I wouldn't say that regular desktop DDR3 sticks are "much more expensive". Unbuffered ECC sticks are indeed quite a bit more expensive than registered ECC sticks, but normal desktop unbuffered non-ECC modules aren't....which are much more expensive than ddr3 registered ECC memory that we are all familiar with.
It's just simple supply and demand thing. There's a lot of registered memory on the market since most servers have lots of slots and need a lot of ram (for virtualization etc). Yet the vast majority of simple computers out there don't work with registered modules so when the servers get upgraded there's an abundance of registered modules on the used market and not that many buyers to drive the prices up.
It's a bit different with unbuffered non-ECC desktop modules - that market is pretty balanced since it's mostly people upgrading regular desktops and the number of buyers for those modules is not that huge (average desktop users don't need a lot of ram and usually upgrade their systems to get performance boost, which means getting new platform with ddr4 most of the time).

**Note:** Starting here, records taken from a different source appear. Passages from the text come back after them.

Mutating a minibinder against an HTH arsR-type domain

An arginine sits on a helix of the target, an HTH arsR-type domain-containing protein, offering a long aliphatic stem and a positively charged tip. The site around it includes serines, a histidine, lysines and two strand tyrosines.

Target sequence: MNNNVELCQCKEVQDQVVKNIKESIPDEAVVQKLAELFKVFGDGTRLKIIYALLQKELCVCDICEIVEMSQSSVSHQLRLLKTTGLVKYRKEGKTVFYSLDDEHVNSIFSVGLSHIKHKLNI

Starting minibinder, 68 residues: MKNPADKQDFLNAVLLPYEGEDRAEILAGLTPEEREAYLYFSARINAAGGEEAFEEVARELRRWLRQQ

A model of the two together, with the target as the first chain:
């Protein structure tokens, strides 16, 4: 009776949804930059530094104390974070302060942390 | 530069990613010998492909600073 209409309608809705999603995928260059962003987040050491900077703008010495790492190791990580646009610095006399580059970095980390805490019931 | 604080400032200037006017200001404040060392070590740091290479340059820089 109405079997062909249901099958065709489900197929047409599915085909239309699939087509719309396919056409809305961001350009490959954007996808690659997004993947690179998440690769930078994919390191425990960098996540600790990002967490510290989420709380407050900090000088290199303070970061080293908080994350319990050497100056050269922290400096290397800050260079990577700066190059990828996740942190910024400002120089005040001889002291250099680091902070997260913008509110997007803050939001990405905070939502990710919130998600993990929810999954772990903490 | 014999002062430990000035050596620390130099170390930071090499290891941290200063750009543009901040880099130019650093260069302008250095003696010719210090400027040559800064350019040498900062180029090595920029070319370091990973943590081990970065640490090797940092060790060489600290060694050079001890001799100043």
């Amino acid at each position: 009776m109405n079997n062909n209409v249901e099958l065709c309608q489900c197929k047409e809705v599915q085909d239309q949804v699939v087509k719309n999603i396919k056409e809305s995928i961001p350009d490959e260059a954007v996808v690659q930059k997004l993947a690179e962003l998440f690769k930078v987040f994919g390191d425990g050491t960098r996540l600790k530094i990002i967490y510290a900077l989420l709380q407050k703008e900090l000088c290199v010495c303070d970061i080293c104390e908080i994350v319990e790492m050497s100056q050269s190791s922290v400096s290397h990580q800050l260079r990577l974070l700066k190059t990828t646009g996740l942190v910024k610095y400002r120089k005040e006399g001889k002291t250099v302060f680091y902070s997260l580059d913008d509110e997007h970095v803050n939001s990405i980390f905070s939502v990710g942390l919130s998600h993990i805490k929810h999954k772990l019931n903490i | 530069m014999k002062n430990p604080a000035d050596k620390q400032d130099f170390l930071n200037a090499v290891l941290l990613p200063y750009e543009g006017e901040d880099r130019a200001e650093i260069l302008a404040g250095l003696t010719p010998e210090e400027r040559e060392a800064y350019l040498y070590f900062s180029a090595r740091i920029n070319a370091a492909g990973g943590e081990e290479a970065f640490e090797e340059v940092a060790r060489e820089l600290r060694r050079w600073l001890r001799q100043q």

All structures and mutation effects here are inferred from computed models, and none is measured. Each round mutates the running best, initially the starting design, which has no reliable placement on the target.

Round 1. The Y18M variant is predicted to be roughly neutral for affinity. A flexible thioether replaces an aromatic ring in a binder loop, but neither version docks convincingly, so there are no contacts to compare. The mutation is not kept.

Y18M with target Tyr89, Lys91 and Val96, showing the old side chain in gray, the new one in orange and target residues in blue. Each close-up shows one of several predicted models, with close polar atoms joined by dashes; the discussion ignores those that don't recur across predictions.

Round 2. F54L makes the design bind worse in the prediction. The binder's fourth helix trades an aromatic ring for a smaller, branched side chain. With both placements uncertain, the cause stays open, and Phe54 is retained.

And unbuffered ECC market is different still - that's where the demand is still strong and the supply isn't. There are still reasons to run servers/workstations that only support unbuffered ecc modules. A lot of those are mATX/mITX low power systems for router appliances, NAS etc - whenever small footprint and low power consumption are important, those still make sense: the boards are cheap, the cpus are cheap (sandy/ivy and even haswell xeons are quite affordable), and the ram is still cheaper than ddr4 unbuffered ecc. But - the supply for those ddr3 ecc unbuff modules is not huge, so they're quite expensive indeed. And if that Dell workstation from the first post would come with 4*8 of those ecc unbuffered modules - then it would be a decent deal indeed. But it doesn't, so it isn't.
I think you're confused about memory types. Dell R220 supports ECC memory (what server doesn't?!), it just needs unbuffered ECC memory. Which is expensive indeed. But that Precision T1650 workstation from the first post has unbuffered non-ecc modules inside (that's the regular desktop memory, which isn't expensive these days).I have a Dell R220 which requires non ECC memory.